TASK TO COMPLETE. Once the line holding "Variant 1. HC" is found in the entries below, transcribe exactly every line up to and including the one holding "Variant 3. HC", but leave out the pictures.

GIVEN RECORDS.
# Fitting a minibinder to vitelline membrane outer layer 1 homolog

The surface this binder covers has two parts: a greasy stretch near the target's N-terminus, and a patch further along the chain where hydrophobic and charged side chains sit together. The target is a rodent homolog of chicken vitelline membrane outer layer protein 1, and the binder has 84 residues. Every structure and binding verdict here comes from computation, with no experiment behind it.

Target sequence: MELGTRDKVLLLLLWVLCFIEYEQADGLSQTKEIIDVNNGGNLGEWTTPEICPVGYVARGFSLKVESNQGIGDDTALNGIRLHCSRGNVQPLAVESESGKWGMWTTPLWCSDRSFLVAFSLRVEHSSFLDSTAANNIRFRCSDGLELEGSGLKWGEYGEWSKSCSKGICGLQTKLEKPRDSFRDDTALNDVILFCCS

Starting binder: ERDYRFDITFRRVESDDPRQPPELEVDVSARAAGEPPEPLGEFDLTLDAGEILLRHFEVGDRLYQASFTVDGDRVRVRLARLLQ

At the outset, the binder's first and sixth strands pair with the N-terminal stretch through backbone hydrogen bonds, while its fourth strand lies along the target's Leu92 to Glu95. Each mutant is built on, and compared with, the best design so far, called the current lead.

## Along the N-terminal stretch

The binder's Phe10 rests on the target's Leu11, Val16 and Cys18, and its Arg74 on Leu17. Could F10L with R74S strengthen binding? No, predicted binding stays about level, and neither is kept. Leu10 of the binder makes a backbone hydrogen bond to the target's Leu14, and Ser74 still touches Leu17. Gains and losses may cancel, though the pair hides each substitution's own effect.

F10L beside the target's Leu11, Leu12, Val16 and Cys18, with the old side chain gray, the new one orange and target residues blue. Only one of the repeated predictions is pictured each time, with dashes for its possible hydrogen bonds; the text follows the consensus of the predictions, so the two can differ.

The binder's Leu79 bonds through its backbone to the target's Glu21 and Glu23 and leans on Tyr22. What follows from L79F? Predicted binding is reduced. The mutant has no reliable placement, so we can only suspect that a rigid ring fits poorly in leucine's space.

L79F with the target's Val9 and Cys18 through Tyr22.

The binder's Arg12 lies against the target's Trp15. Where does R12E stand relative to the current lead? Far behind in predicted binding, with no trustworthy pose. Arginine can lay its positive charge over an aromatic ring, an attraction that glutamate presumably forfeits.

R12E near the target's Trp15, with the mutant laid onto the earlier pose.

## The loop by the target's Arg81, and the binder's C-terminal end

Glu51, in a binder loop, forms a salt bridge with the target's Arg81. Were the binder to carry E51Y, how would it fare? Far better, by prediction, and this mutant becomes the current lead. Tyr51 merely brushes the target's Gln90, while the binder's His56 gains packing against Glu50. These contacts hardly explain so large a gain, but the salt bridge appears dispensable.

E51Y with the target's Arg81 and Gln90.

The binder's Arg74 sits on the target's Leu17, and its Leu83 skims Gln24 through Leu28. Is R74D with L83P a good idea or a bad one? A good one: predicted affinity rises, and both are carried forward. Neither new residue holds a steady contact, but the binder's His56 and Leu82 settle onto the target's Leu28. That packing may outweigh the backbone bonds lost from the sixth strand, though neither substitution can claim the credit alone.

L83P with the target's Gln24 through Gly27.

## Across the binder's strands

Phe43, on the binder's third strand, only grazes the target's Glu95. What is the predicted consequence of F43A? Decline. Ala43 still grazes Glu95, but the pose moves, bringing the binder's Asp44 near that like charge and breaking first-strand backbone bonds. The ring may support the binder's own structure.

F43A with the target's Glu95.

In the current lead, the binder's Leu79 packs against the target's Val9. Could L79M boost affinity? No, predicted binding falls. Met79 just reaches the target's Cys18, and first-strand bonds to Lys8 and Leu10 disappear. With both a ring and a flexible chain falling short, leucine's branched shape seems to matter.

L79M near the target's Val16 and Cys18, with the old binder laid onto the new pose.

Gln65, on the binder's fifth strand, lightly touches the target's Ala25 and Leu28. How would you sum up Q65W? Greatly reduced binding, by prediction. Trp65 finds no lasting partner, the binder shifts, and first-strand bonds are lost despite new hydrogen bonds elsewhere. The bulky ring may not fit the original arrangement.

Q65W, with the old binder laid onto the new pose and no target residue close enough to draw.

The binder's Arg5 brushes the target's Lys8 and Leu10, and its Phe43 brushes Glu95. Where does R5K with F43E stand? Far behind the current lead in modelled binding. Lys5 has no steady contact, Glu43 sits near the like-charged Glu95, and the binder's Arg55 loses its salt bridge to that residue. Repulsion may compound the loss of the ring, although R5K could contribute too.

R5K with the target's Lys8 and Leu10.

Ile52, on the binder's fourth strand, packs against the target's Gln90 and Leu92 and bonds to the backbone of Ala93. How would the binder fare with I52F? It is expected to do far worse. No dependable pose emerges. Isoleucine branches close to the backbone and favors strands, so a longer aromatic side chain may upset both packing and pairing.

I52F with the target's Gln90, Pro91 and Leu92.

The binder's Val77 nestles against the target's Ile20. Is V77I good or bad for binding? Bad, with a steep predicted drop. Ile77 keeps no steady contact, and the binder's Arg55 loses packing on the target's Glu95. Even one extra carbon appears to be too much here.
--
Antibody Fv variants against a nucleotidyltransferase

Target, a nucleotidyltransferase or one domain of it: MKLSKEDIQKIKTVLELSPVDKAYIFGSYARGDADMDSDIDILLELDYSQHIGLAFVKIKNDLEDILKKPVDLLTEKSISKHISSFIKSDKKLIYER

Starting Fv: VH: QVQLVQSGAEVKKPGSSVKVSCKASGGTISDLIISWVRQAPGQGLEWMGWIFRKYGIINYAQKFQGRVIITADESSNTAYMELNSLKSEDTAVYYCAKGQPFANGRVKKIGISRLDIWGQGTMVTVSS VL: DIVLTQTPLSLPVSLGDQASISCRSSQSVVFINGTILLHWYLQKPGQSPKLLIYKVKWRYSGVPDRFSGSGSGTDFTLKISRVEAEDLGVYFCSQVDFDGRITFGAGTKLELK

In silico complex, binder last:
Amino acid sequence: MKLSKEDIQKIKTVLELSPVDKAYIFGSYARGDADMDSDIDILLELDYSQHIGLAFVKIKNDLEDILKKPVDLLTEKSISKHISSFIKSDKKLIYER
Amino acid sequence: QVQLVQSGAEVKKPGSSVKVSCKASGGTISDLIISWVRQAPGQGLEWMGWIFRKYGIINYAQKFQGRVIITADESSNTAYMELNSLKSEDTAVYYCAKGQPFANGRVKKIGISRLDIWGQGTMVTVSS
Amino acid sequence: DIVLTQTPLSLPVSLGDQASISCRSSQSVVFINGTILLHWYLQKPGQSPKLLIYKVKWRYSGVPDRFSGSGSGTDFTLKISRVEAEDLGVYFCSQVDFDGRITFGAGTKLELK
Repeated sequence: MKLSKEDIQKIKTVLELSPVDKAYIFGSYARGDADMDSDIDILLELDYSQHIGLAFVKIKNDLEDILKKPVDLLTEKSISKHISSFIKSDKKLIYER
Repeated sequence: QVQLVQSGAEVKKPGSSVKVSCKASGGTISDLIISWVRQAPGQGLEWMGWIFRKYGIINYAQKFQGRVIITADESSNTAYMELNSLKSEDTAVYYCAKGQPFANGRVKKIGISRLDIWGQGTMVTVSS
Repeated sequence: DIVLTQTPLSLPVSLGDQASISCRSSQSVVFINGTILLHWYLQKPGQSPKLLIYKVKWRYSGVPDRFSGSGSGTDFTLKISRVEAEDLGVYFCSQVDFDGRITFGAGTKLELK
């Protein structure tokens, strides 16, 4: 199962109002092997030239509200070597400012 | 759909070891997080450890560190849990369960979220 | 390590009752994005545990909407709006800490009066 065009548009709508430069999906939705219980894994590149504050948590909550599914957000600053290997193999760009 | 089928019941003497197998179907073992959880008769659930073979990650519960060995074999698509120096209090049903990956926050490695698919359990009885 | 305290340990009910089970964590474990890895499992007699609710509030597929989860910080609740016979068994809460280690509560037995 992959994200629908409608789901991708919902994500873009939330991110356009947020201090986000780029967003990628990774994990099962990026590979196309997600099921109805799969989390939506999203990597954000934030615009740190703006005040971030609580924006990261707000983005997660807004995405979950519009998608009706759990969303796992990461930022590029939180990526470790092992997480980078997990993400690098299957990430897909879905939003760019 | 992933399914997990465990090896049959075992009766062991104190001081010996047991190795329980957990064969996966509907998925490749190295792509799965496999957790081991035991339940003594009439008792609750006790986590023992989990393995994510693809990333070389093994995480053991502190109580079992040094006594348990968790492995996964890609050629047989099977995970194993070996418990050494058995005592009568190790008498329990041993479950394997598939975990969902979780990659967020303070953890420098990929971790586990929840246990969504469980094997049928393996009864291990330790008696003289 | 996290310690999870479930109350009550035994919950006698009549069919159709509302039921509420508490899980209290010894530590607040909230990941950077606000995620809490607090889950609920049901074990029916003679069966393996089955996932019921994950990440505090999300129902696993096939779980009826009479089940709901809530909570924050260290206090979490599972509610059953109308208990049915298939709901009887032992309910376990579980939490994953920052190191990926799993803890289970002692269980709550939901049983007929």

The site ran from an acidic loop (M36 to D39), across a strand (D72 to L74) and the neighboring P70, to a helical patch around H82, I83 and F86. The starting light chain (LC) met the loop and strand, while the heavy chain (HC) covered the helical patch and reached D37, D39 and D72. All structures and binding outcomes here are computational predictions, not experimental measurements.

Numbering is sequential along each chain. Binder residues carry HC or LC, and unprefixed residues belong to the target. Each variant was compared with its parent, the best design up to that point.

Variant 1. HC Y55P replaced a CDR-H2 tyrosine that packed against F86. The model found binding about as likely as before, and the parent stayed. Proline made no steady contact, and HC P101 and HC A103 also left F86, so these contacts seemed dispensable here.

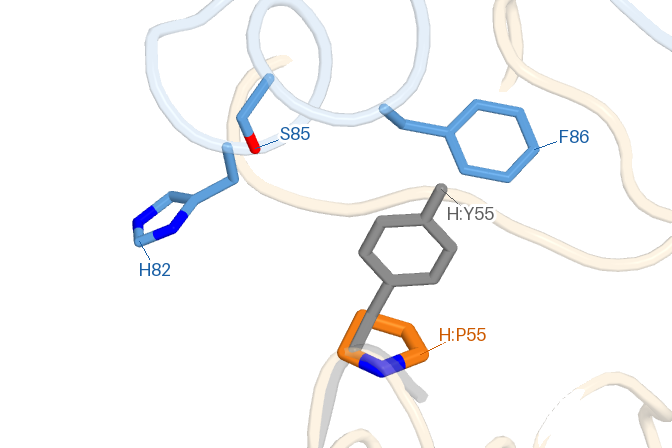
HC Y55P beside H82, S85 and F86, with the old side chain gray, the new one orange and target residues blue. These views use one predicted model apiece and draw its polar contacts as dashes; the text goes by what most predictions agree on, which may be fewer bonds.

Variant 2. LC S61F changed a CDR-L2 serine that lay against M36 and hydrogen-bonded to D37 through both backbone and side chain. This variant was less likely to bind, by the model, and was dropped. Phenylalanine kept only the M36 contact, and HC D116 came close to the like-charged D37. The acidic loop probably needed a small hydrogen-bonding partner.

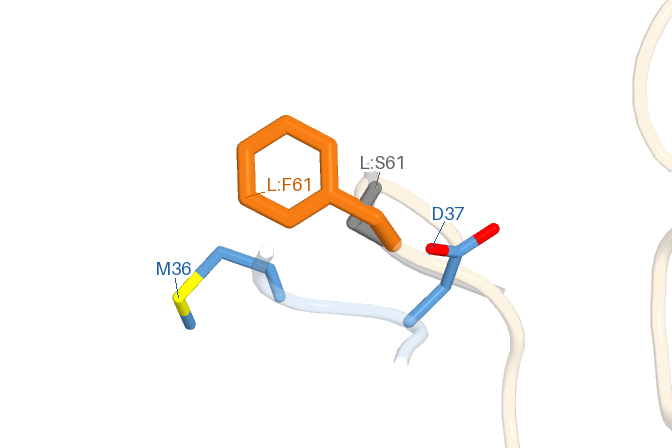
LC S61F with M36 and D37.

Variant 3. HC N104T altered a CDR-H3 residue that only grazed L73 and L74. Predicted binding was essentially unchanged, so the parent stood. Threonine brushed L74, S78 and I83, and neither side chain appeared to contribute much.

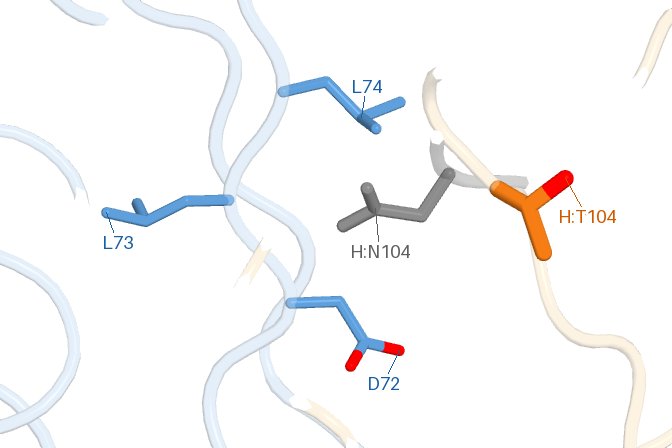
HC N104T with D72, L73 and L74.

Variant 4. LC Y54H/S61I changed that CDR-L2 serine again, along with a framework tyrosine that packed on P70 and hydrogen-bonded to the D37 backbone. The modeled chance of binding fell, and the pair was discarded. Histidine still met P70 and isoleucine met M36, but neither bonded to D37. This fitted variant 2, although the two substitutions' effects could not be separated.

EXERCISE OUTPUT.
Variant 1. HC Y55P replaced a CDR-H2 tyrosine that packed against F86. The model found binding about as likely as before, and the parent stayed. Proline made no steady contact, and HC P101 and HC A103 also left F86, so these contacts seemed dispensable here.

HC Y55P beside H82, S85 and F86, with the old side chain gray, the new one orange and target residues blue. These views use one predicted model apiece and draw its polar contacts as dashes; the text goes by what most predictions agree on, which may be fewer bonds.

Variant 2. LC S61F changed a CDR-L2 serine that lay against M36 and hydrogen-bonded to D37 through both backbone and side chain. This variant was less likely to bind, by the model, and was dropped. Phenylalanine kept only the M36 contact, and HC D116 came close to the like-charged D37. The acidic loop probably needed a small hydrogen-bonding partner.

LC S61F with M36 and D37.

Variant 3. HC N104T altered a CDR-H3 residue that only grazed L73 and L74. Predicted binding was essentially unchanged, so the parent stood. Threonine brushed L74, S78 and I83, and neither side chain appeared to contribute much.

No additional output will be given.